• **WHAT THIS TASK INVOLVES**:
Return the data word for word. Pictures are to be omitted.

• **INPUT DATA**:
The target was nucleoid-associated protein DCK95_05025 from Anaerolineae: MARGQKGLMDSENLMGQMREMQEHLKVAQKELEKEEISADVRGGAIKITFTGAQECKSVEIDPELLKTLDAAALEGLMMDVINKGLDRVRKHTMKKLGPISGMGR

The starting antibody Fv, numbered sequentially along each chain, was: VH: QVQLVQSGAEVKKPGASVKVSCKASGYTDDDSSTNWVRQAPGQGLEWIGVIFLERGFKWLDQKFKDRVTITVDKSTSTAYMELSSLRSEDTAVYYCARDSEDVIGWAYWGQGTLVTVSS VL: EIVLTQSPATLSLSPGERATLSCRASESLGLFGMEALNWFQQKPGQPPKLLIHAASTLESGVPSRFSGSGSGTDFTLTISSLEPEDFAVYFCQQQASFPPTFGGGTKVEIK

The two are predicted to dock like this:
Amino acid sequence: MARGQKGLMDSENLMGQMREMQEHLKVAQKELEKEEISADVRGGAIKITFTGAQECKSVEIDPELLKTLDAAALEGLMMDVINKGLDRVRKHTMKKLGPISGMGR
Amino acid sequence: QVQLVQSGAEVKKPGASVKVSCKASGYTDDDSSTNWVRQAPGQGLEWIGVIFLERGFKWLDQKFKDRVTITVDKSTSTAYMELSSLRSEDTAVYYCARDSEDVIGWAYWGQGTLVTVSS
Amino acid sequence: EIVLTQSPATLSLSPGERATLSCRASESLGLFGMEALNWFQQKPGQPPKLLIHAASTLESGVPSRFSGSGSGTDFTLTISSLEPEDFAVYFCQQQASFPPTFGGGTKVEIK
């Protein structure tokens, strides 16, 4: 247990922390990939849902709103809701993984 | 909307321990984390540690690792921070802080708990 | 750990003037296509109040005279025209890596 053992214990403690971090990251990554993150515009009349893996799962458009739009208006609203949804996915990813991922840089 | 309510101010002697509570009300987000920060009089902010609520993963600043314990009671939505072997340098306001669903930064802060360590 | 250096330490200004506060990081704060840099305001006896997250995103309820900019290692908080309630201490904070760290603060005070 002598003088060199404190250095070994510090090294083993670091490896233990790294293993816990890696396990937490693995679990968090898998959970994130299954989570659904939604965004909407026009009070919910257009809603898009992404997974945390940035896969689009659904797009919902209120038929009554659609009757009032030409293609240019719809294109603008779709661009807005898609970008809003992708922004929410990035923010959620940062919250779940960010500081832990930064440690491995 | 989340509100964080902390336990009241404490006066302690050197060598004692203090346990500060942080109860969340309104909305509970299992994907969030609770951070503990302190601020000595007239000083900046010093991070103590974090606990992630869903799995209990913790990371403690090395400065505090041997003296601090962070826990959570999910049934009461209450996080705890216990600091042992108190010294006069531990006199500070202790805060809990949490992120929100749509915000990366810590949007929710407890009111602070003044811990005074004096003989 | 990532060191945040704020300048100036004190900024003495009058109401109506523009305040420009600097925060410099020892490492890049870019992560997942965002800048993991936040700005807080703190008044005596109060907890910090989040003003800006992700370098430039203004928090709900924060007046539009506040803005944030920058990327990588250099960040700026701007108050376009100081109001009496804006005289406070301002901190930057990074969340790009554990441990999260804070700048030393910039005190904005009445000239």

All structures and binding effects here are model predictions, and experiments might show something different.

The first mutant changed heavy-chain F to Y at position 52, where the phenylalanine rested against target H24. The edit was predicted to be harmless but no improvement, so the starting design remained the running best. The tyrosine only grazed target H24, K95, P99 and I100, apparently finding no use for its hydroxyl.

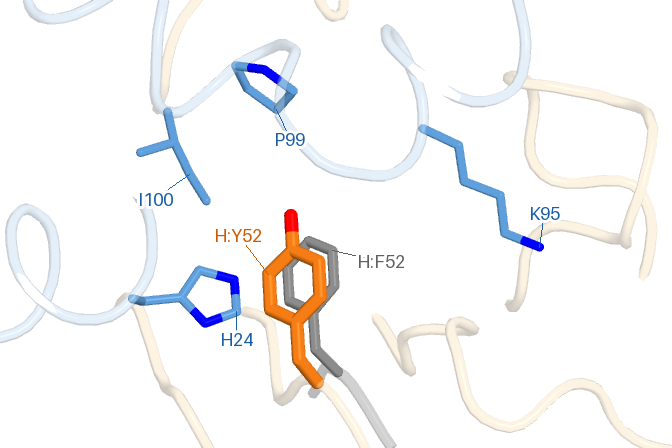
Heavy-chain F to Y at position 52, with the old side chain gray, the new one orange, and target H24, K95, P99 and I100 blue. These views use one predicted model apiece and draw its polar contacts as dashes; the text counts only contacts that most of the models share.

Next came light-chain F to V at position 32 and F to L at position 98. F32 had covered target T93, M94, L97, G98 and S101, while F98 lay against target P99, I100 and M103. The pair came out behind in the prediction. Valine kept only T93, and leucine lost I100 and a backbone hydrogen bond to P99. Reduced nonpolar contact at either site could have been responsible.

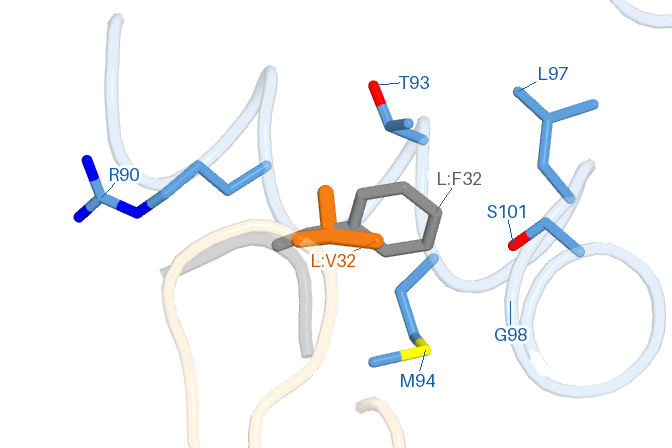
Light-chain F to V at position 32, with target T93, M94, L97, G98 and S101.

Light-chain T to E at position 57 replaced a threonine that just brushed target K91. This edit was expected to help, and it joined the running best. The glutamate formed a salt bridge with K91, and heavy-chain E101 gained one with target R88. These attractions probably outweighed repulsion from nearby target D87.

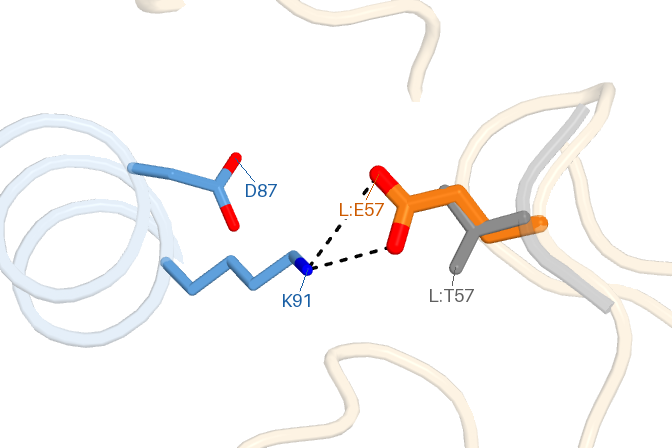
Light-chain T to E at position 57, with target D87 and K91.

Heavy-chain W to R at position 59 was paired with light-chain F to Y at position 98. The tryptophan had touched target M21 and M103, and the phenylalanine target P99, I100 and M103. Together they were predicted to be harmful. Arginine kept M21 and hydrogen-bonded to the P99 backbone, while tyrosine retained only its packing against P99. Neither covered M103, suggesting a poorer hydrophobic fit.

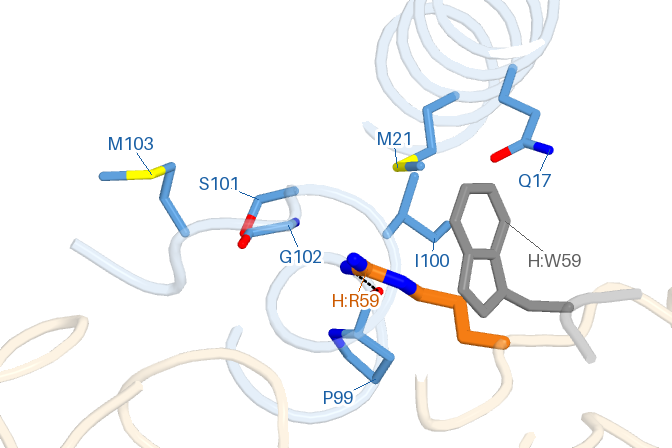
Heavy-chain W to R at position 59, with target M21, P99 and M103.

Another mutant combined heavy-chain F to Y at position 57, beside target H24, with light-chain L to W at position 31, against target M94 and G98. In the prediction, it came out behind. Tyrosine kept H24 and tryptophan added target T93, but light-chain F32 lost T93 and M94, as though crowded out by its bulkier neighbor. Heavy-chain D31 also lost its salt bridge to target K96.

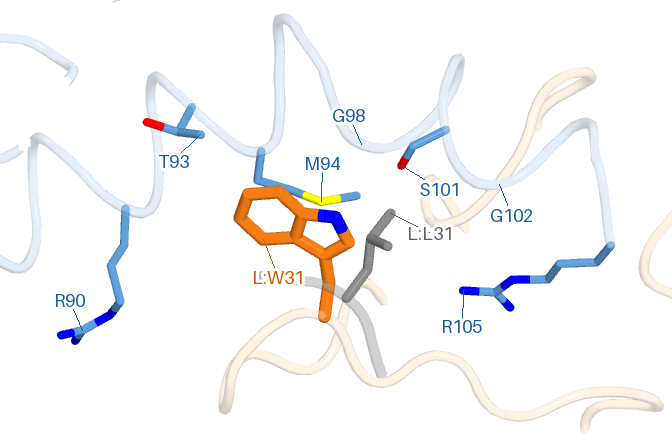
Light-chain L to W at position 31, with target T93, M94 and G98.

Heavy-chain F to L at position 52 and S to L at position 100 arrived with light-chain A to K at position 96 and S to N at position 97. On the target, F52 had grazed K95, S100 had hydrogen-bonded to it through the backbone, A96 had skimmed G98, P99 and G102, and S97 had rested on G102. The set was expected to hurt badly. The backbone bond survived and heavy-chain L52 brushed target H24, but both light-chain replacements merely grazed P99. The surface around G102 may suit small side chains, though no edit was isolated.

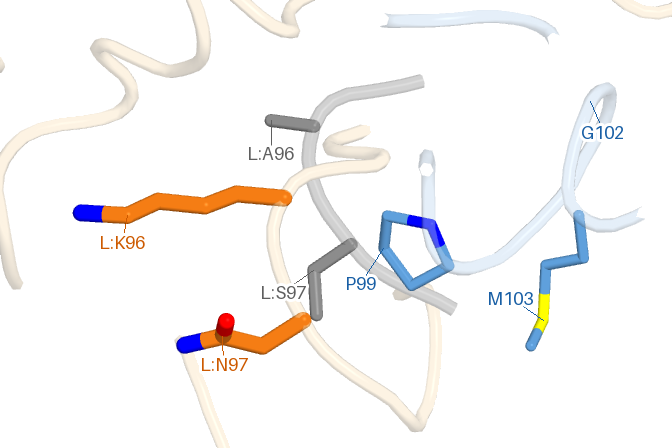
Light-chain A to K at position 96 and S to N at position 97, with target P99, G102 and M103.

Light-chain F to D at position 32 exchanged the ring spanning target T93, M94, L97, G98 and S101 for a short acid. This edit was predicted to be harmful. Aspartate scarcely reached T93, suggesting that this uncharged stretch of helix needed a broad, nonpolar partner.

• **OUTPUT FOR THIS EXERCISE**:
The target was nucleoid-associated protein DCK95_05025 from Anaerolineae: MARGQKGLMDSENLMGQMREMQEHLKVAQKELEKEEISADVRGGAIKITFTGAQECKSVEIDPELLKTLDAAALEGLMMDVINKGLDRVRKHTMKKLGPISGMGR

The starting antibody Fv, numbered sequentially along each chain, was: VH: QVQLVQSGAEVKKPGASVKVSCKASGYTDDDSSTNWVRQAPGQGLEWIGVIFLERGFKWLDQKFKDRVTITVDKSTSTAYMELSSLRSEDTAVYYCARDSEDVIGWAYWGQGTLVTVSS VL: EIVLTQSPATLSLSPGERATLSCRASESLGLFGMEALNWFQQKPGQPPKLLIHAASTLESGVPSRFSGSGSGTDFTLTISSLEPEDFAVYFCQQQASFPPTFGGGTKVEIK

The two are predicted to dock like this:
Amino acid sequence: MARGQKGLMDSENLMGQMREMQEHLKVAQKELEKEEISADVRGGAIKITFTGAQECKSVEIDPELLKTLDAAALEGLMMDVINKGLDRVRKHTMKKLGPISGMGR
Amino acid sequence: QVQLVQSGAEVKKPGASVKVSCKASGYTDDDSSTNWVRQAPGQGLEWIGVIFLERGFKWLDQKFKDRVTITVDKSTSTAYMELSSLRSEDTAVYYCARDSEDVIGWAYWGQGTLVTVSS
Amino acid sequence: EIVLTQSPATLSLSPGERATLSCRASESLGLFGMEALNWFQQKPGQPPKLLIHAASTLESGVPSRFSGSGSGTDFTLTISSLEPEDFAVYFCQQQASFPPTFGGGTKVEIK
């Protein structure tokens, strides 16, 4: 247990922390990939849902709103809701993984 | 909307321990984390540690690792921070802080708990 | 750990003037296509109040005279025209890596 053992214990403690971090990251990554993150515009009349893996799962458009739009208006609203949804996915990813991922840089 | 309510101010002697509570009300987000920060009089902010609520993963600043314990009671939505072997340098306001669903930064802060360590 | 250096330490200004506060990081704060840099305001006896997250995103309820900019290692908080309630201490904070760290603060005070 002598003088060199404190250095070994510090090294083993670091490896233990790294293993816990890696396990937490693995679990968090898998959970994130299954989570659904939604965004909407026009009070919910257009809603898009992404997974945390940035896969689009659904797009919902209120038929009554659609009757009032030409293609240019719809294109603008779709661009807005898609970008809003992708922004929410990035923010959620940062919250779940960010500081832990930064440690491995 | 989340509100964080902390336990009241404490006066302690050197060598004692203090346990500060942080109860969340309104909305509970299992994907969030609770951070503990302190601020000595007239000083900046010093991070103590974090606990992630869903799995209990913790990371403690090395400065505090041997003296601090962070826990959570999910049934009461209450996080705890216990600091042992108190010294006069531990006199500070202790805060809990949490992120929100749509915000990366810590949007929710407890009111602070003044811990005074004096003989 | 990532060191945040704020300048100036004190900024003495009058109401109506523009305040420009600097925060410099020892490492890049870019992560997942965002800048993991936040700005807080703190008044005596109060907890910090989040003003800006992700370098430039203004928090709900924060007046539009506040803005944030920058990327990588250099960040700026701007108050376009100081109001009496804006005289406070301002901190930057990074969340790009554990441990999260804070700048030393910039005190904005009445000239």

All structures and binding effects here are model predictions, and experiments might show something different.

The first mutant changed heavy-chain F to Y at position 52, where the phenylalanine rested against target H24. The edit was predicted to be harmless but no improvement, so the starting design remained the running best. The tyrosine only grazed target H24, K95, P99 and I100, apparently finding no use for its hydroxyl.

Heavy-chain F to Y at position 52, with the old side chain gray, the new one orange, and target H24, K95, P99 and I100 blue. These views use one predicted model apiece and draw its polar contacts as dashes; the text counts only contacts that most of the models share.

Next came light-chain F to V at position 32 and F to L at position 98. F32 had covered target T93, M94, L97, G98 and S101, while F98 lay against target P99, I100 and M103. The pair came out behind in the prediction. Valine kept only T93, and leucine lost I100 and a backbone hydrogen bond to P99. Reduced nonpolar contact at either site could have been responsible.

Light-chain F to V at position 32, with target T93, M94, L97, G98 and S101.

Light-chain T to E at position 57 replaced a threonine that just brushed target K91. This edit was expected to help, and it joined the running best. The glutamate formed a salt bridge with K91, and heavy-chain E101 gained one with target R88. These attractions probably outweighed repulsion from nearby target D87.

Light-chain T to E at position 57, with target D87 and K91.

Heavy-chain W to R at position 59 was paired with light-chain F to Y at position 98. The tryptophan had touched target M21 and M103, and the phenylalanine target P99, I100 and M103. Together they were predicted to be harmful. Arginine kept M21 and hydrogen-bonded to the P99 backbone, while tyrosine retained only its packing against P99. Neither covered M103, suggesting a poorer hydrophobic fit.

Heavy-chain W to R at position 59, with target M21, P99 and M103.

Another mutant combined heavy-chain F to Y at position 57, beside target H24, with light-chain L to W at position 31, against target M94 and G98. In the prediction, it came out behind. Tyrosine kept H24 and tryptophan added target T93, but light-chain F32 lost T93 and M94, as though crowded out by its bulkier neighbor. Heavy-chain D31 also lost its salt bridge to target K96.

Light-chain L to W at position 31, with target T93, M94 and G98.

Heavy-chain F to L at position 52 and S to L at position 100 arrived with light-chain A to K at position 96 and S to N at position 97. On the target, F52 had grazed K95, S100 had hydrogen-bonded to it through the backbone, A96 had skimmed G98, P99 and G102, and S97 had rested on G102. The set was expected to hurt badly. The backbone bond survived and heavy-chain L52 brushed target H24, but both light-chain replacements merely grazed P99. The surface around G102 may suit small side chains, though no edit was isolated.

Light-chain A to K at position 96 and S to N at position 97, with target P99, G102 and M103.

Light-chain F to D at position 32 exchanged the ring spanning target T93, M94, L97, G98 and S101 for a short acid. This edit was predicted to be harmful. Aspartate scarcely reached T93, suggesting that this uncharged stretch of helix needed a broad, nonpolar partner.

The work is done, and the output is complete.